Thyroid biopsy can help distinguish DTA from seronegative Graves disease. DTA is marked by nodular hyperplasia without lymphocytic infiltration, indicating a non-autoimmune nature, while seronegative Graves' disease exhibits diffuse follicular hyperplasia with lymphocytic infiltration, just as typical Graves' disease despite undetectable autoatibodies. The possibility of false-negative TRAb results complicates diagnosis, with up to 22% of patients initially diagnosed with DTA later testing TRAb-positive upon retesting. Some cases of DTA may involve TSH receptor gene mutations.

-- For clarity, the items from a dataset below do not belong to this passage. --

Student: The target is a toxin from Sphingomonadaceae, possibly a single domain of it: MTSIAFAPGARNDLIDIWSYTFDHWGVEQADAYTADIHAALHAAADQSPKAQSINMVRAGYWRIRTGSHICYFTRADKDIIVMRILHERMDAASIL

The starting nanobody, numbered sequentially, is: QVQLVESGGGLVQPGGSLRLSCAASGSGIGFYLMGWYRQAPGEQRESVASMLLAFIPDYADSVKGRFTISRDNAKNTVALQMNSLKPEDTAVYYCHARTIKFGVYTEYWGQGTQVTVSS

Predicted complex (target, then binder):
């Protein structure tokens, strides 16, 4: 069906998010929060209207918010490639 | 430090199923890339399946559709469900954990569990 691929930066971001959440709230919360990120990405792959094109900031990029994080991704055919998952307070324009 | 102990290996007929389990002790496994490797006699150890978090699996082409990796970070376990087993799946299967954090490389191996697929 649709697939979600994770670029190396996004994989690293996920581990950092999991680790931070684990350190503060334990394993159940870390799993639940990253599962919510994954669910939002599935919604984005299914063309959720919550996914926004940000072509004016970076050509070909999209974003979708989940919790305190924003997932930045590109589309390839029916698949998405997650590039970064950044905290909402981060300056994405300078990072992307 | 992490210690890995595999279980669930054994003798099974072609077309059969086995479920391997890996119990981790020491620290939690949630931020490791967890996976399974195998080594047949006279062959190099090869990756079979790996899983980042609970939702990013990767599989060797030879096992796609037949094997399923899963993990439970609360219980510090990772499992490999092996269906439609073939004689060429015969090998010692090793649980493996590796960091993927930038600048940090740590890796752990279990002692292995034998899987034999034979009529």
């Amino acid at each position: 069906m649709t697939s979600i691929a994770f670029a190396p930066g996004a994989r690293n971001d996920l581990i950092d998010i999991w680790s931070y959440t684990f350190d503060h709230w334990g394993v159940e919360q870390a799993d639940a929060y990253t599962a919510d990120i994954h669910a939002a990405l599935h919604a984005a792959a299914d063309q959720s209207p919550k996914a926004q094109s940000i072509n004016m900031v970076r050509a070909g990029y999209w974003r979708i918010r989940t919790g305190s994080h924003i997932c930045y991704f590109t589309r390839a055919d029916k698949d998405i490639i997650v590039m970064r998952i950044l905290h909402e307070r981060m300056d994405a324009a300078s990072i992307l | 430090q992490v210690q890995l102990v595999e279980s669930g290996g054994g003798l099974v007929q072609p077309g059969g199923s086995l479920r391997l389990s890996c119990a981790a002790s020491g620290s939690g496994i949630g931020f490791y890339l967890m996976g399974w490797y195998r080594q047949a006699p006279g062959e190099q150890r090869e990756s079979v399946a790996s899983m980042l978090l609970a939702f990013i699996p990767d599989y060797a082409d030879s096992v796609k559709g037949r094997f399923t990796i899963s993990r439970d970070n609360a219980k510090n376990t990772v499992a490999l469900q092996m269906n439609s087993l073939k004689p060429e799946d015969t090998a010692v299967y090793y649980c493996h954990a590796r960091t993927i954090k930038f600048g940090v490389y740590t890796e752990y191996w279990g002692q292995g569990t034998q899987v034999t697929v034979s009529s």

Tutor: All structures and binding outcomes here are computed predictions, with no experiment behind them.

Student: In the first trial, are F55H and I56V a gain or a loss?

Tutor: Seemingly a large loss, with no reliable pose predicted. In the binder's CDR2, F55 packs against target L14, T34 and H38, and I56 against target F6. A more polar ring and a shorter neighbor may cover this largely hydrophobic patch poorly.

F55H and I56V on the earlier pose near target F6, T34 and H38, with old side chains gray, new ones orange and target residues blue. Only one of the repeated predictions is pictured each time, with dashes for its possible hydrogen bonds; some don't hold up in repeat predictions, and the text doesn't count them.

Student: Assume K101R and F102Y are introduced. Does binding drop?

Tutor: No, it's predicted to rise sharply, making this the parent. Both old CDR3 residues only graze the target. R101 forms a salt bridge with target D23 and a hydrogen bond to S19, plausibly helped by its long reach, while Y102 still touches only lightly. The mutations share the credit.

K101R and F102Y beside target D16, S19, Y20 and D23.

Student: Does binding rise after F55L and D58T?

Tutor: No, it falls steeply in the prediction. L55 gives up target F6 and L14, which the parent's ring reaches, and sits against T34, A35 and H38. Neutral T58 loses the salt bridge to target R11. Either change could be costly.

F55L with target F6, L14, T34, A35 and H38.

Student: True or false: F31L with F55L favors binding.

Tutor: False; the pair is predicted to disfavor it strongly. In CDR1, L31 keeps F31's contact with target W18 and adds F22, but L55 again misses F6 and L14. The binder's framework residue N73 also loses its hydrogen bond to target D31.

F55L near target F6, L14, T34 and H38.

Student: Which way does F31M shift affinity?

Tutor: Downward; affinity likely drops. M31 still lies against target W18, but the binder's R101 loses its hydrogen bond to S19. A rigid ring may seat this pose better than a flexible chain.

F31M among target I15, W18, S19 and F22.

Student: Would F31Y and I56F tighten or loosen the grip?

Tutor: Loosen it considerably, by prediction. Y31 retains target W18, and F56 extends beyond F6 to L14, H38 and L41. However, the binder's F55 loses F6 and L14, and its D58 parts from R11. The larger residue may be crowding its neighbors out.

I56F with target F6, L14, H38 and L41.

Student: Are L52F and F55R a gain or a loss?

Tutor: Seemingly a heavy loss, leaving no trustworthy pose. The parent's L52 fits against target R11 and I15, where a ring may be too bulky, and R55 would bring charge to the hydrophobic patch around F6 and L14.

This case highlights the complexity of distinguishing DTA, seronegative Graves' disease and typical Graves' disease with initial false negative testing. A systematic approach with repeat testing and, when feasible, biopsy, is critical to distinguish these entities. Further studies with histologic analysis are needed to clarify outcomes and develop tailored managements, as these conditions have different remission rates and are driven by different mechanisms.

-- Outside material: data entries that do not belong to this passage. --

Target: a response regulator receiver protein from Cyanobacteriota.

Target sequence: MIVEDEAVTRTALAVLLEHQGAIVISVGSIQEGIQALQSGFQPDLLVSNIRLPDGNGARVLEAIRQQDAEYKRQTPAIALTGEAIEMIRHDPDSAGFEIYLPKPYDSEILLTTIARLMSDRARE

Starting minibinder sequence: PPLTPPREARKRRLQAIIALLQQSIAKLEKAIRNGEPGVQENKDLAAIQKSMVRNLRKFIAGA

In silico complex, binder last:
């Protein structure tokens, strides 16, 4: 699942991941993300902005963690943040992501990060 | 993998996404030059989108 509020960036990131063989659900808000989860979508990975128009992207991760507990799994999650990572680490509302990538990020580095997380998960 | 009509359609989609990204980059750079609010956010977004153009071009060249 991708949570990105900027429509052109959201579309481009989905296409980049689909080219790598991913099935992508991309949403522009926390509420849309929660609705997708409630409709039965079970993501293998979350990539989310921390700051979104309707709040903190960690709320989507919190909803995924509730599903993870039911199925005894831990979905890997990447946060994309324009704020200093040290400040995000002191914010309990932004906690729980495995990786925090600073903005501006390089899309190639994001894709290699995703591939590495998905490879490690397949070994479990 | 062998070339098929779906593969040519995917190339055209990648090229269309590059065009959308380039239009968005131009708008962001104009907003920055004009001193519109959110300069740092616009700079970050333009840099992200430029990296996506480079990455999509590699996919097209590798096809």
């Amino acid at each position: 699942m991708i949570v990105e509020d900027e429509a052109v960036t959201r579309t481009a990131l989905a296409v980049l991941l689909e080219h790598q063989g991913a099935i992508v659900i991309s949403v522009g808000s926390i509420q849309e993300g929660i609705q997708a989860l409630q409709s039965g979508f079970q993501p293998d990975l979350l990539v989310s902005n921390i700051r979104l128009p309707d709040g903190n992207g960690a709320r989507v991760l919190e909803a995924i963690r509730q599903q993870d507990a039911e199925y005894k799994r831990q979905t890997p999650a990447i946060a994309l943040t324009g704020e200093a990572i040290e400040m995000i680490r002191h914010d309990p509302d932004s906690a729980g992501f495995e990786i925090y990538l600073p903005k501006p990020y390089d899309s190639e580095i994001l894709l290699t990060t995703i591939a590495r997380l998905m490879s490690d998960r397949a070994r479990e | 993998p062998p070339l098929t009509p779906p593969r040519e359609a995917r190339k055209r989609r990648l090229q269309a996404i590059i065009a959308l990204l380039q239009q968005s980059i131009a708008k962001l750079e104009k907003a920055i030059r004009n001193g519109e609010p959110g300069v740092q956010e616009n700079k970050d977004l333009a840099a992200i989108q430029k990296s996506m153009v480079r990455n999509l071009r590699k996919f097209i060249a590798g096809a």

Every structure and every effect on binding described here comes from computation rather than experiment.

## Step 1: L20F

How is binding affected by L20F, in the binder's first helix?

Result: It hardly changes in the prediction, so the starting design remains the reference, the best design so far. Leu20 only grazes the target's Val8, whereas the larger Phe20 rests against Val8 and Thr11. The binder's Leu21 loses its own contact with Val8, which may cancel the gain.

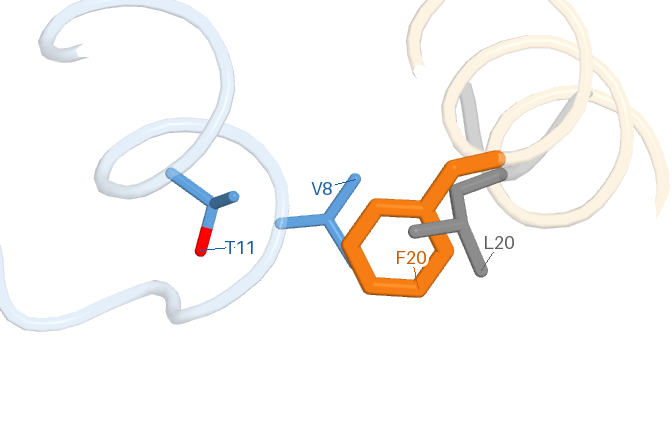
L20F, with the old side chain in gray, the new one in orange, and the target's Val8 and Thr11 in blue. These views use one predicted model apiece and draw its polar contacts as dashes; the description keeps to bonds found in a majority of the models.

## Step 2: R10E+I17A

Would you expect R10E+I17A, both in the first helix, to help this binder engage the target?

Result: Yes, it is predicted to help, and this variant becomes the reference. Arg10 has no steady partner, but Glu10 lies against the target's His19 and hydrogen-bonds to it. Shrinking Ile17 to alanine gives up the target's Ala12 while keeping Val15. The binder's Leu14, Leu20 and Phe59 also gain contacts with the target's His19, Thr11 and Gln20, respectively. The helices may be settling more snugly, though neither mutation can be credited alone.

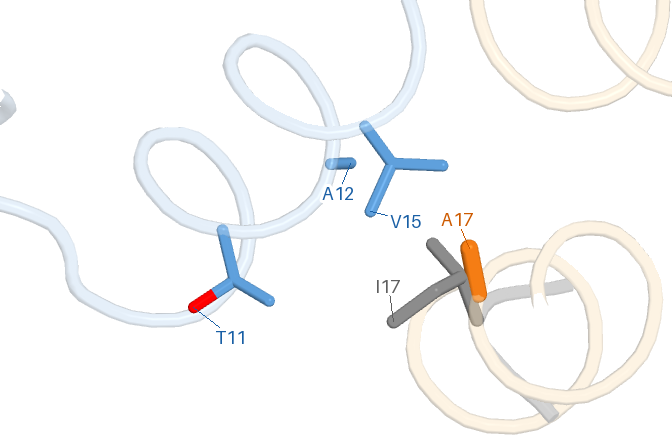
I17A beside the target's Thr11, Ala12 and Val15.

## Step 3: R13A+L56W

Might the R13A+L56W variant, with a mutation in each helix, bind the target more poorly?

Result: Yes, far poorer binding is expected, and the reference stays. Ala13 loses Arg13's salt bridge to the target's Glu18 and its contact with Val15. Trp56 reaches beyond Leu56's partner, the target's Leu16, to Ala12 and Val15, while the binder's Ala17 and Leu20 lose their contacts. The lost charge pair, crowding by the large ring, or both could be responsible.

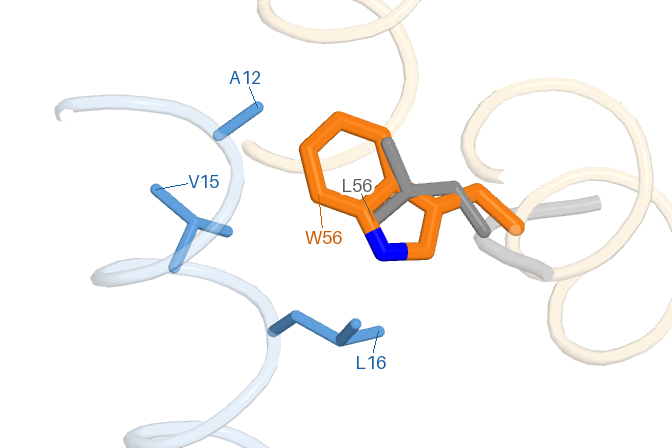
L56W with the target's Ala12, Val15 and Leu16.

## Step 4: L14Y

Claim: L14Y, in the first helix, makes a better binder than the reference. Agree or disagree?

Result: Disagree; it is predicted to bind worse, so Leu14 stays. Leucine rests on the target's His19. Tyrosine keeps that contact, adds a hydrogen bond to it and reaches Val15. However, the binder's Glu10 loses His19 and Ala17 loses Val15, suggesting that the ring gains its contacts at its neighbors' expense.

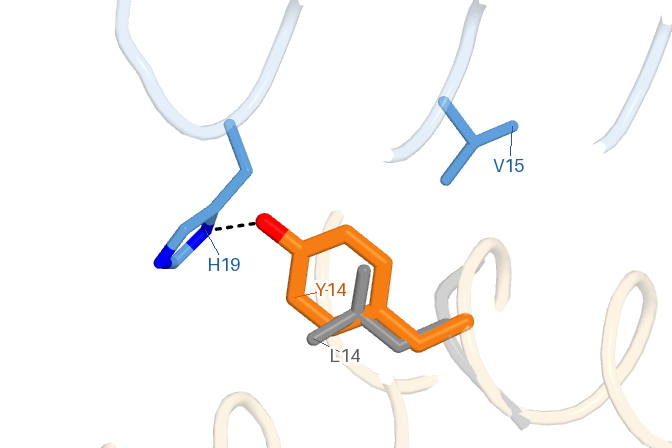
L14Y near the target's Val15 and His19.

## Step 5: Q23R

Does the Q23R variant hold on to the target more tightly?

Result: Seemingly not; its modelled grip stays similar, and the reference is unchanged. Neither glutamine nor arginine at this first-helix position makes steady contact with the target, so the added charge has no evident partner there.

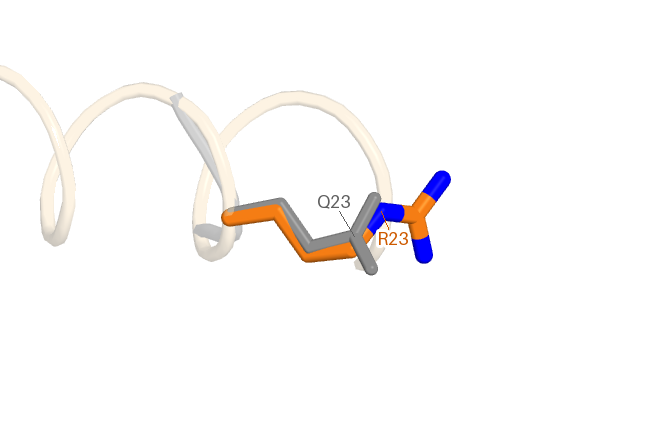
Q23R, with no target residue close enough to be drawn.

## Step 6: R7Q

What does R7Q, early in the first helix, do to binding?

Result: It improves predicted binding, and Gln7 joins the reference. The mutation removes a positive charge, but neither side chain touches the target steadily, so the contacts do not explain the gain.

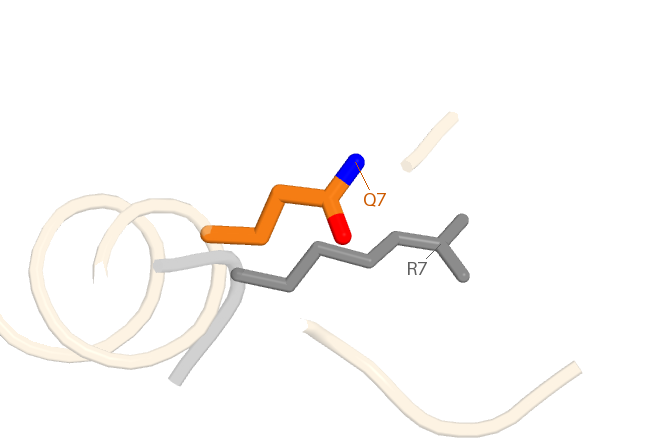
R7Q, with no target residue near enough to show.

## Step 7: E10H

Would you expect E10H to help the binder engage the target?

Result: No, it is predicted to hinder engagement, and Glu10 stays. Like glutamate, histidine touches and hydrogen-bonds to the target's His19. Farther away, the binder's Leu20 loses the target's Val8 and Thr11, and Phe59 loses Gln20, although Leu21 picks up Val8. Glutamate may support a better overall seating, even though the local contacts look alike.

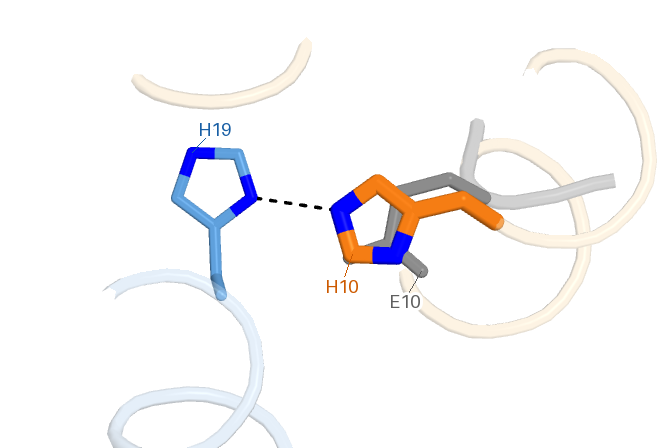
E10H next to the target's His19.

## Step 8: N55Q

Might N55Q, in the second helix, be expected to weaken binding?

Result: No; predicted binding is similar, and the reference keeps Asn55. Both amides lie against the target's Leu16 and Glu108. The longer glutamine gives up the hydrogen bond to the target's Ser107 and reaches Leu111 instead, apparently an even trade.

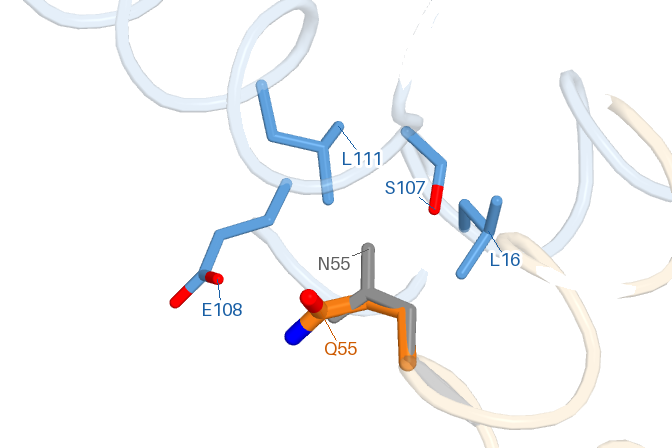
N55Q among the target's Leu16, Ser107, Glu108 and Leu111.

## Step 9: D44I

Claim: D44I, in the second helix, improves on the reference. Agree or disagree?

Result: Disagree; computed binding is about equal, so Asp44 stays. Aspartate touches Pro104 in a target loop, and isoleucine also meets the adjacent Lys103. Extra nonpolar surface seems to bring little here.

背景/目的:弥漫性甲状腺自主性(DTA)和血清学阴性的格雷夫斯病是甲状腺功能亢进症的罕见病因,临床表现相似。本病例报告强调了这些疾病之间的诊断挑战。
一名35岁男性出现心悸、多汗和小甲状腺肿。他的促甲状腺激素(TSH)为0.249 mIU/L(参考值:0.45 - 4.5 mIU/L),游离甲状腺素(FT4)为3.0 ng/dL(参考值:0.88 - 1.77 ng/dL)。甲状腺过氧化物酶抗体、促甲状腺激素受体抗体(TRAb)和甲状腺刺激免疫球蛋白(TSI)多次检测均为阴性。超声显示甲状腺弥漫性肿大,放射性碘摄取率为35%(参考值:10%至35%),甲状腺闪烁显像显示摄取弥漫性增加,表明甲状腺功能亢进且无结节。每日服用5毫克甲巯咪唑治疗6个月内症状缓解。
甲状腺活检有助于区分DTA和血清学阴性的格雷夫斯病。DTA的特征是结节性增生且无淋巴细胞浸润,表明其非自身免疫性质,而血清学阴性的格雷夫斯病表现为弥漫性滤泡增生伴淋巴细胞浸润,尽管自身抗体检测不到,但与典型格雷夫斯病相同。TRAb结果假阴性的可能性使诊断复杂化,高达22%最初被诊断为DTA的患者在复查时TRAb呈阳性。一些DTA病例可能涉及促甲状腺激素受体基因突变。
本病例突出了在初始检测为假阴性时区分DTA、血清学阴性的格雷夫斯病和典型格雷夫斯病的复杂性。采用重复检测并在可行时进行活检的系统方法对于区分这些疾病至关重要。需要进一步进行组织学分析研究以明确结果并制定针对性的管理方案,因为这些疾病的缓解率不同且由不同机制驱动。